Keine Wallfahrt sondern - wie könnte es auch anders sein - eine Rollerfahrt zum KLOSTER ENGELBERG
Von Günther Fischer

Tag des Ausflugs:
im Juni am Tage 7 im Jahr 2000 und derer 9

es waren dabei:
Inge-Bruno - Petra-Detlef-Daniel - Claudi-Lutz-Cookie
Melanie - Maria-Gisbert - Jürgen - Axel - Günther

Diesmal war der Start nach Leeheim verlegt, und entgegen der Annahme von Inge staunte ich nicht schlecht, als dann mit der entsprechenden Geräuschkulisse zehn Rollern und einem Motorrad vor meiner Tür standen.

Los gings durch die Ebene des hess. Rieds, durchs Mühltal über Gross-Bieberau und Brensbach, vorbei an einer Wiese, die ich schon mal näher kennen lernen durfte, nach Höchst. Ganz in der Nähe folgten wir einem sich am Fuße der Burg Breuberg hoch schlängelnden Weg bis zu einem Parkplatz unterhalb der Burg. Der Platz war wie für uns reserviert, jedoch fehlte der ach so wichtige Kanaldeckel. Was jedoch nicht fehlte, war der von Inge besorgte gute Kuchen und Kaffee satt. So war also für das erste leibliche Wohl bestens gesorgt.

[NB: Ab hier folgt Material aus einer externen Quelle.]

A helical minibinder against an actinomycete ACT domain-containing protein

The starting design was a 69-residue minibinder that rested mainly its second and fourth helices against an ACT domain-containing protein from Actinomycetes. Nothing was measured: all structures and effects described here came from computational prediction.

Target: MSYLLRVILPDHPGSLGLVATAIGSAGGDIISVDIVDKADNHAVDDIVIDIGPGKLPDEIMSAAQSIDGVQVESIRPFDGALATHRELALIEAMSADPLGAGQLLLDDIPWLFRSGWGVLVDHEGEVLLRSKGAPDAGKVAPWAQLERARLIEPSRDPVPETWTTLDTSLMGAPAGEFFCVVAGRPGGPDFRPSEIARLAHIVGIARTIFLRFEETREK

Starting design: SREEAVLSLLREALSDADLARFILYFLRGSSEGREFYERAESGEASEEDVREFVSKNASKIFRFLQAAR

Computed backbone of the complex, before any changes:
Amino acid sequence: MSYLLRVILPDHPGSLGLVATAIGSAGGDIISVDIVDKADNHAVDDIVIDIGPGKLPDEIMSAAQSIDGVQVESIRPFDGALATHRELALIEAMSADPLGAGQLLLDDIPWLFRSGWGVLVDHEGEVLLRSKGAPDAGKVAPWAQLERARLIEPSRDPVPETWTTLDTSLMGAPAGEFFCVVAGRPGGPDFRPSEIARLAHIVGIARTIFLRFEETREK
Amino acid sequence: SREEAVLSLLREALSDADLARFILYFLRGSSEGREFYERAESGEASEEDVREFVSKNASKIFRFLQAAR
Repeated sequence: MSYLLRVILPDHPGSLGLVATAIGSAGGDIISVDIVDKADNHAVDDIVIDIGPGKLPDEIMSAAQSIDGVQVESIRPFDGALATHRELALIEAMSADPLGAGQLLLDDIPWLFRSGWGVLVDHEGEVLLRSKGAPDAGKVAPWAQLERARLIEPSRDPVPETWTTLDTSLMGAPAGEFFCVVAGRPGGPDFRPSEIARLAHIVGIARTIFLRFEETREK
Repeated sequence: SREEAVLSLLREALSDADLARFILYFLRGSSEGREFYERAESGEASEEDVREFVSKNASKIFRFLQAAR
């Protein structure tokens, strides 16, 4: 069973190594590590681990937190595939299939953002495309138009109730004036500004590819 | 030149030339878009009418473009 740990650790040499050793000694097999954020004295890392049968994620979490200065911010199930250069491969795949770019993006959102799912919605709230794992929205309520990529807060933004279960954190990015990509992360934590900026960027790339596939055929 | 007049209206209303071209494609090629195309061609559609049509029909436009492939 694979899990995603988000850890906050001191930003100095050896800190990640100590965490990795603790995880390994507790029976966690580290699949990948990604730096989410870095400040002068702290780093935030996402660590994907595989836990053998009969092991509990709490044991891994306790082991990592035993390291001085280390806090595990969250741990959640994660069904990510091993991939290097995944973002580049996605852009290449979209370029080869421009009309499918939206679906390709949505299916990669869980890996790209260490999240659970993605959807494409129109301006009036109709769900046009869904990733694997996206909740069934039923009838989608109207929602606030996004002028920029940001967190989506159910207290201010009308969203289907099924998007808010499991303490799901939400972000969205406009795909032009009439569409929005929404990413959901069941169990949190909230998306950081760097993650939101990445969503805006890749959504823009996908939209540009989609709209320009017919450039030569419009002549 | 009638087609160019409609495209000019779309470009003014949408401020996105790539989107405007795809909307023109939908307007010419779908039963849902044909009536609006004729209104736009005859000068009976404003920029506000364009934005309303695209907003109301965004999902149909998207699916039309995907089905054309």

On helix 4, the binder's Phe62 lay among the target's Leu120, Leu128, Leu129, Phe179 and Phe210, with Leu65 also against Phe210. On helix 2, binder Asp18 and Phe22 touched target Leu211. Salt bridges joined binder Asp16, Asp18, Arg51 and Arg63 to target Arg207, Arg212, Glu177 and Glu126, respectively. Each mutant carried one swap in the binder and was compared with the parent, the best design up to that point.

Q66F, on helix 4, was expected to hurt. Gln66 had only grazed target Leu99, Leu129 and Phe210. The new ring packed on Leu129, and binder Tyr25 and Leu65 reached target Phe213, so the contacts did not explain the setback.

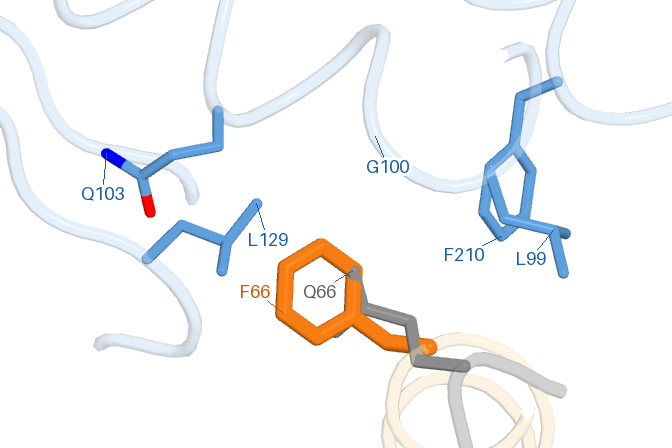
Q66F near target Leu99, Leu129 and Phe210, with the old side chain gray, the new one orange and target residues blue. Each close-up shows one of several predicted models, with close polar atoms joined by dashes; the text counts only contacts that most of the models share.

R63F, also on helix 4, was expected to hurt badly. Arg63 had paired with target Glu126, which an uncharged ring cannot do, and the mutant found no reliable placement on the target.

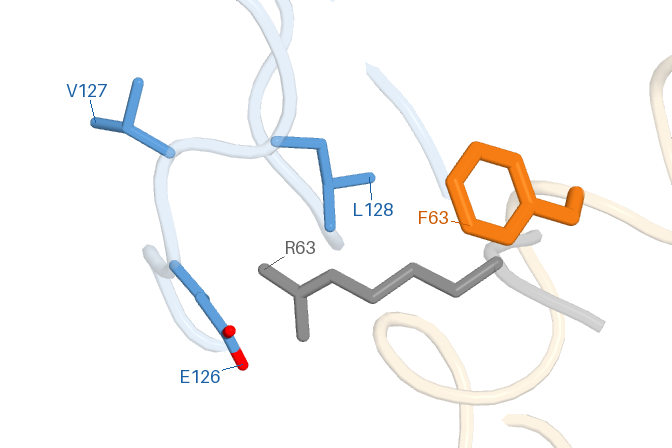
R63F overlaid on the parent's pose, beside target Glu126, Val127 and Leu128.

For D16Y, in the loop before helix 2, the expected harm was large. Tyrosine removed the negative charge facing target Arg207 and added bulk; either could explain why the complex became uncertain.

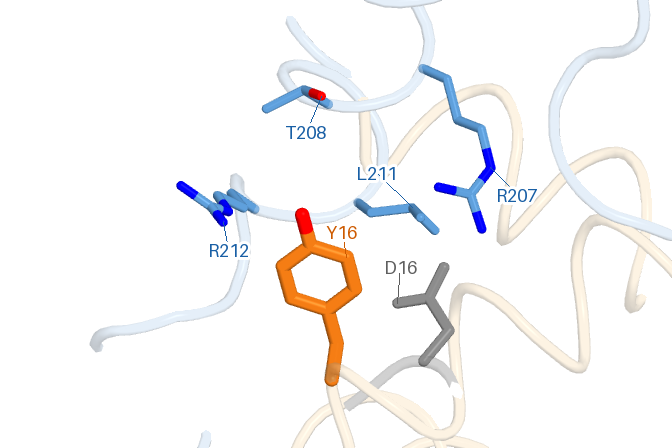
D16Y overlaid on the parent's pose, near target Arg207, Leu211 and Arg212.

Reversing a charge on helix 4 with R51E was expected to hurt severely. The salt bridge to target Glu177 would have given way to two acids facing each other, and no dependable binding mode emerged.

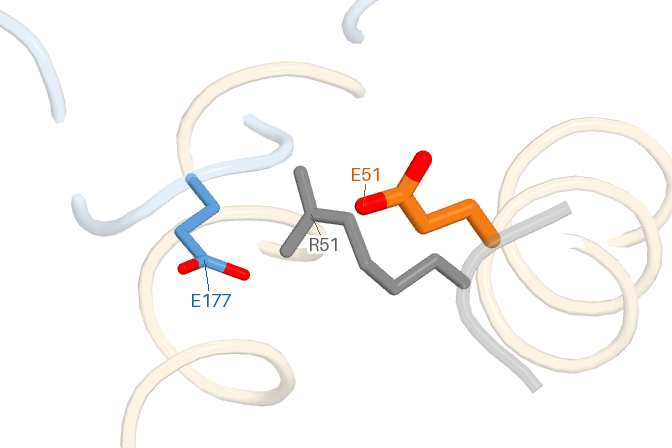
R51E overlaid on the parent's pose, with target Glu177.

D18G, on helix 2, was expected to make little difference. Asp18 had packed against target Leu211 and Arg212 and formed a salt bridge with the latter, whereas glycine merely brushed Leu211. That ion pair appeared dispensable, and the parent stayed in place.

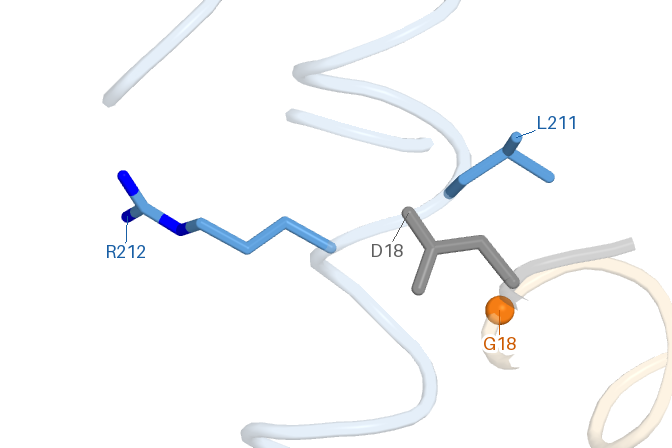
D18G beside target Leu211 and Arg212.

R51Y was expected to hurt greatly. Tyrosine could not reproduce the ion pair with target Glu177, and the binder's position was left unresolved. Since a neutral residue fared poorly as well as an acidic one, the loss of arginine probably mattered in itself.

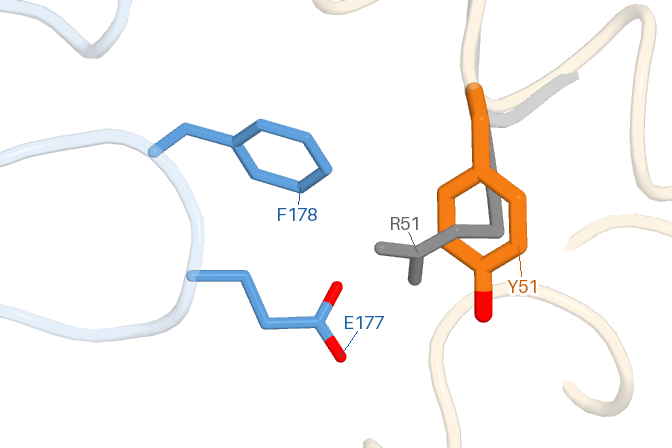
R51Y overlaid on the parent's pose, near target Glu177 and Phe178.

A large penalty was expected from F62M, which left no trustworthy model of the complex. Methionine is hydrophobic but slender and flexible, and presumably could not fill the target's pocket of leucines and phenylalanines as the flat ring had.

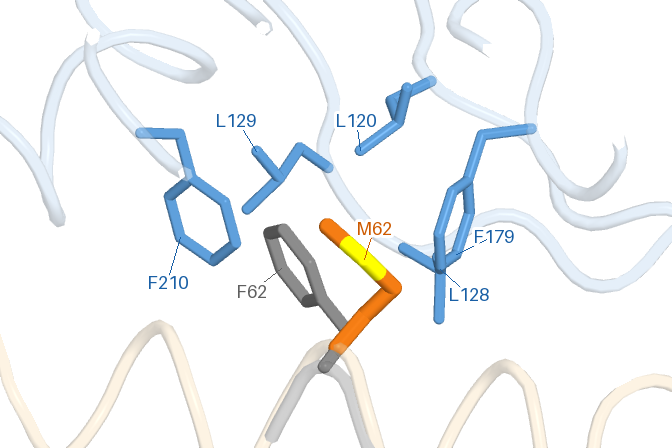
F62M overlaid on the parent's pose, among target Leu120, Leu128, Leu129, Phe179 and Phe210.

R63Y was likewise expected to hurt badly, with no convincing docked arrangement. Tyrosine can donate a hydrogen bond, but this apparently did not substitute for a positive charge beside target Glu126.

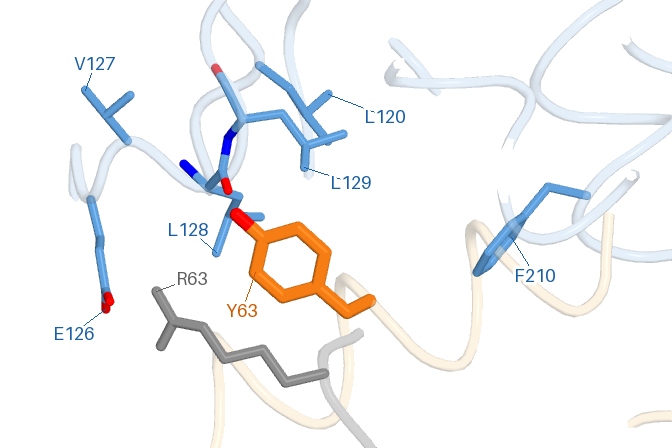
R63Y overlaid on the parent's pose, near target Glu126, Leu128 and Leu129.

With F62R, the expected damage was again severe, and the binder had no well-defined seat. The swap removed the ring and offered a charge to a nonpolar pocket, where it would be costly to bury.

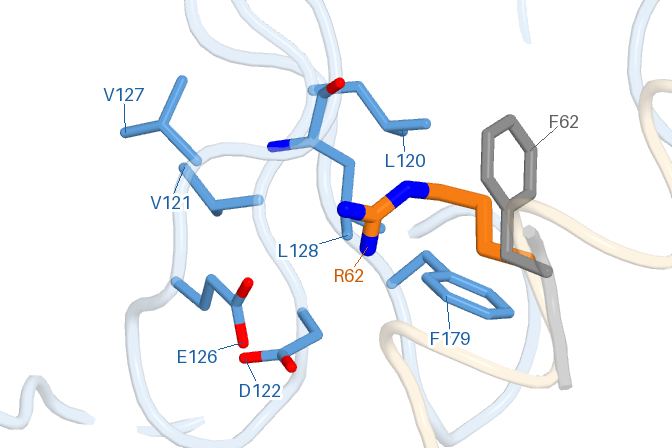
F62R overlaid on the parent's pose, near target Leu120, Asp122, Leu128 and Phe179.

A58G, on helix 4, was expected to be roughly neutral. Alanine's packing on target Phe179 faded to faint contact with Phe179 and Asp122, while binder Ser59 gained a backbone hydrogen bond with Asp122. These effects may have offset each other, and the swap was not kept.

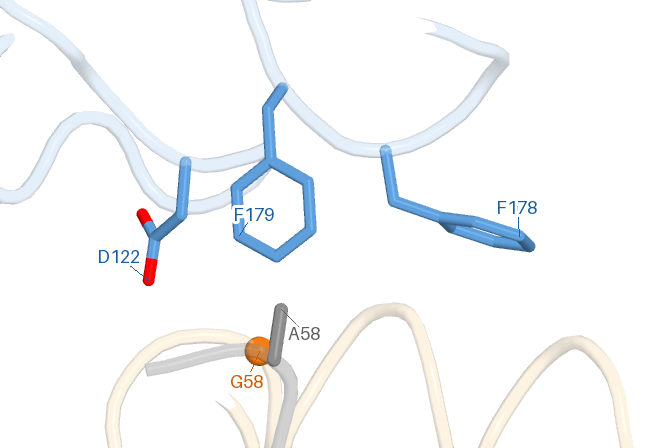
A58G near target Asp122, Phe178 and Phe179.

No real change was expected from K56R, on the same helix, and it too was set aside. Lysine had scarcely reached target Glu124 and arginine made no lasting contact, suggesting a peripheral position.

Weiter gings über Hügel und Täler des Odenwaldes Richtung Wörth am Main. Über Klein- nach Gross-Heubach und dann hinauf zum KLOSTER ENGELBERG.

Nach Erledigung des Pflichtprogramms, der Besichtigung des Klostergartens, wurde dann, wie könnte es anders sein, zielstrebig die Kloster-Schänke aufgesucht. Hier gab es neben dem zünftigen dunklen Klosterbier auch allerhand handfestes um die z.T. schon wieder knurrenden Mägen zum Schweigen zu bringen. So gestärkt hieß es wieder aufsitzen. Leider konnte ich nicht alle davon überzeugen, dass der Besuch des in Wörth befindlichen Schifffahrts-Museums sicherlich eine Bereicherung unserer Tour hätte werden können.

Zwischenzeitlich hatten sich am Himmel die bis dahin vereinzelt aufgetretenen Wolken zu einem Meeting verabredet. Und wie man weiß, bei einem Meeting kommt nicht immer was Gutes raus, so auch diesmal, nämlich Regentropfen, die im weiteren Verlauf der Tour auch noch in sehr konzentrierter Form auf uns niederprasselten.

Damit der Heimweg entlang des Mains bis Obernburg nicht zu langweilig wurde, durften wir, sicher als Ersatz für das Schifffahrtsmuseum, einen Life-Einsatz von Feuerwehr und Rettungswagen in Form einer Vollsperrung miterleben. Dieses Hindernis meisterten wir, nicht durch Fliegen auf Hexenart, sondern durch Schieben der Hexen.

Weiter dann, wie von einem Magneten gezogen, statt wie geplant nach Gross-Umstadt, wieder nach Höchst. Sowas nennt man dann auch Rundfahrt.

Um den Tag gebührend ausklingen zu lassen, steuerten wir mit der entsprechenden Ortskenntnis um Darmstadt herum. Mittlerweile hatten die Wolken ihr Meeting verlegt, sodass wir, zumindest von oben trocken, die Eisdiele in Griesheim erreichten. Dort konnten wir unsere Roller in Reih und Glied direkt vor der Eisdiele auf dem Marktplatz parken, bis auf einen Roller, der lieber alleine stehen wollte. Ab nun gibt's nicht mehr viel zu berichten, denn es gab für jeden Eis satt. Nachdem Detlef seinen unbändigen Drang nach Reinigung aller Windschutzscheiben befriedigt hatte, konnte er sich dann auch genüsslich seinem Eis zuwenden.

Und wieder reiht sich ein schönes Erlebnis an die vorangegangenen.